- [REQUIREMENT]: Starting with the line that contains "LC W102Y beside Leu48." and stopping after the line that contains "Substitutions in an", return each line below exactly as written, with no others.

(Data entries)
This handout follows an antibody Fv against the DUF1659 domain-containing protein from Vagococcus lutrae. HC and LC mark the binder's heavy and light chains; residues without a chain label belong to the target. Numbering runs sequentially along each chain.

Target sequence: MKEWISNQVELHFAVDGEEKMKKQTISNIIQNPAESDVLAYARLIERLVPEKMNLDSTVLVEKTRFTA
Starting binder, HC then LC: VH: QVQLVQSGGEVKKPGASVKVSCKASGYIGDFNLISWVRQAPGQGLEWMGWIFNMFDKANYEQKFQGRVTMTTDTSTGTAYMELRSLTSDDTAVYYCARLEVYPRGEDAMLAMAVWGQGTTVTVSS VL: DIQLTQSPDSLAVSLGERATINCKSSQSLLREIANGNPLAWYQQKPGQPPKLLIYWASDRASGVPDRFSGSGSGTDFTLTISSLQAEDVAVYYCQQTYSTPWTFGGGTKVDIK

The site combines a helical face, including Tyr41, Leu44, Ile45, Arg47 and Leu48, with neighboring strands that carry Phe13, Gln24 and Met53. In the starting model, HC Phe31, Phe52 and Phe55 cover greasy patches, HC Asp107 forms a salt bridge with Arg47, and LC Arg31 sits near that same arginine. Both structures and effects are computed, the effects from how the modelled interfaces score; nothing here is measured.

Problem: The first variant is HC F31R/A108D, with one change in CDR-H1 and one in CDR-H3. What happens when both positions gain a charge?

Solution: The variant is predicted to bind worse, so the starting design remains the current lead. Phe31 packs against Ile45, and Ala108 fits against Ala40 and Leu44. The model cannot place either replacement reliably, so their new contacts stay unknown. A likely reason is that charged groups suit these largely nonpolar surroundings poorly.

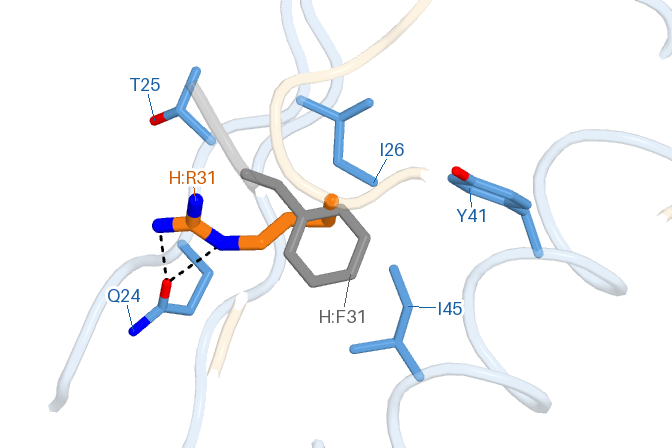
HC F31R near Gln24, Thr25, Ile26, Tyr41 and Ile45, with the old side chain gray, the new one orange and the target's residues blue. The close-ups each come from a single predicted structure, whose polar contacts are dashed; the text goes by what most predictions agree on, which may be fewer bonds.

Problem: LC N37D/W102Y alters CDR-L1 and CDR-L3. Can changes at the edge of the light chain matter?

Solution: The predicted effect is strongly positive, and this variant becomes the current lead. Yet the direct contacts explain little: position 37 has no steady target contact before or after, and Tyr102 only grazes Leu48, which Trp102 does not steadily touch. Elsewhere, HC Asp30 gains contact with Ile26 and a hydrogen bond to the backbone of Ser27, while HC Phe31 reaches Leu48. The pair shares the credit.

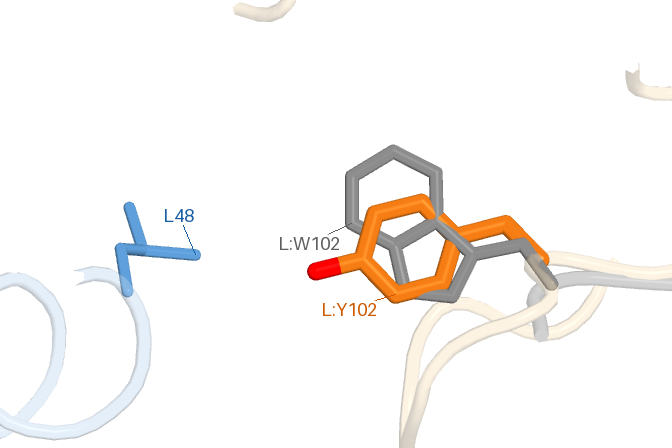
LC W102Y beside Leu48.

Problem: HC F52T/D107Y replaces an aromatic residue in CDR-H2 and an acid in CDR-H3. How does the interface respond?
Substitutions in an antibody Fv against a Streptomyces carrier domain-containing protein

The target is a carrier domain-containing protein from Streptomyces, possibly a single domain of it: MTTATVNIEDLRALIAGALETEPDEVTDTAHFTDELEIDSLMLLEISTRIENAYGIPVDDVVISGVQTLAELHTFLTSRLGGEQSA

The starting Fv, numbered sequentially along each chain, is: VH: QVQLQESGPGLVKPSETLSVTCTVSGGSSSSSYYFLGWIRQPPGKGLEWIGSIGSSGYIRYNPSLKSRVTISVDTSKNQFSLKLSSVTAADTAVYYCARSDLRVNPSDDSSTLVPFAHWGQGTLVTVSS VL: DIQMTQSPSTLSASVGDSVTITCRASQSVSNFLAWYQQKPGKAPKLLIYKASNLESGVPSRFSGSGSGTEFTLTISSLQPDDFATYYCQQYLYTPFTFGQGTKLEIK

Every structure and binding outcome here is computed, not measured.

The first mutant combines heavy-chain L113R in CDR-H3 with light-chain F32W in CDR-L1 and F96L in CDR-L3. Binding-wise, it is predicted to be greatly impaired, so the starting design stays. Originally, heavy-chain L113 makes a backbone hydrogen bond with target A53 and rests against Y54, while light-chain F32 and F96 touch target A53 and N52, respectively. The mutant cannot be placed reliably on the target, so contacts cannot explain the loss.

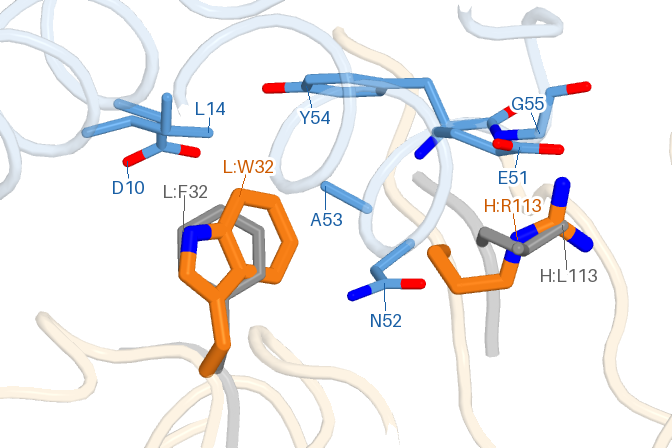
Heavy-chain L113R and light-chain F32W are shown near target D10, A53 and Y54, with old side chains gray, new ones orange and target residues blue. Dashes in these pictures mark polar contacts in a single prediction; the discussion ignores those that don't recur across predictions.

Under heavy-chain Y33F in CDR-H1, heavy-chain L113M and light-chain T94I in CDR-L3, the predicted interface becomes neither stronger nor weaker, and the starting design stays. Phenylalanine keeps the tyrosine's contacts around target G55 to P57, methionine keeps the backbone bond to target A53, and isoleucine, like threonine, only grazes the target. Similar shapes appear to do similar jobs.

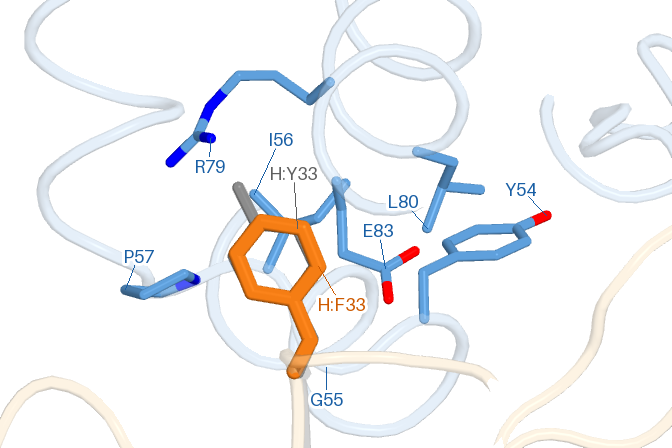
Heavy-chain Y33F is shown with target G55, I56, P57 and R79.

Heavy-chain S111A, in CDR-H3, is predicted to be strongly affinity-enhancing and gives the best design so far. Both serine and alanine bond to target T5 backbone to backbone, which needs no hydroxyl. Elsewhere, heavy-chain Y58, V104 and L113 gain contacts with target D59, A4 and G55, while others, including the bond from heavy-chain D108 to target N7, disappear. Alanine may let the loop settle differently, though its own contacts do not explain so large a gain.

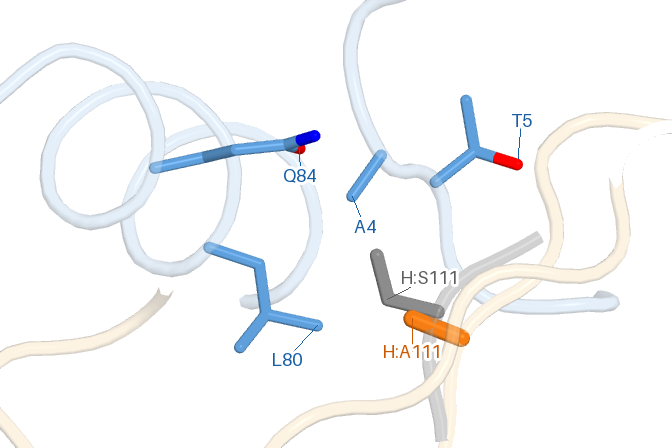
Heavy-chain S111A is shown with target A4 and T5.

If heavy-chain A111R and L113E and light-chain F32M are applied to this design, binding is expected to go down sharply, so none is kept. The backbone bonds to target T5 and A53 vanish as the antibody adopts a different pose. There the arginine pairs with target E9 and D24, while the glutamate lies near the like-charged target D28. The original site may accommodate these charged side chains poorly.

- [EXERCISE ANSWER]:
LC W102Y beside Leu48.

Problem: HC F52T/D107Y replaces an aromatic residue in CDR-H2 and an acid in CDR-H3. How does the interface respond?
Substitutions in an antibody Fv against a Streptomyces carrier domain-containing protein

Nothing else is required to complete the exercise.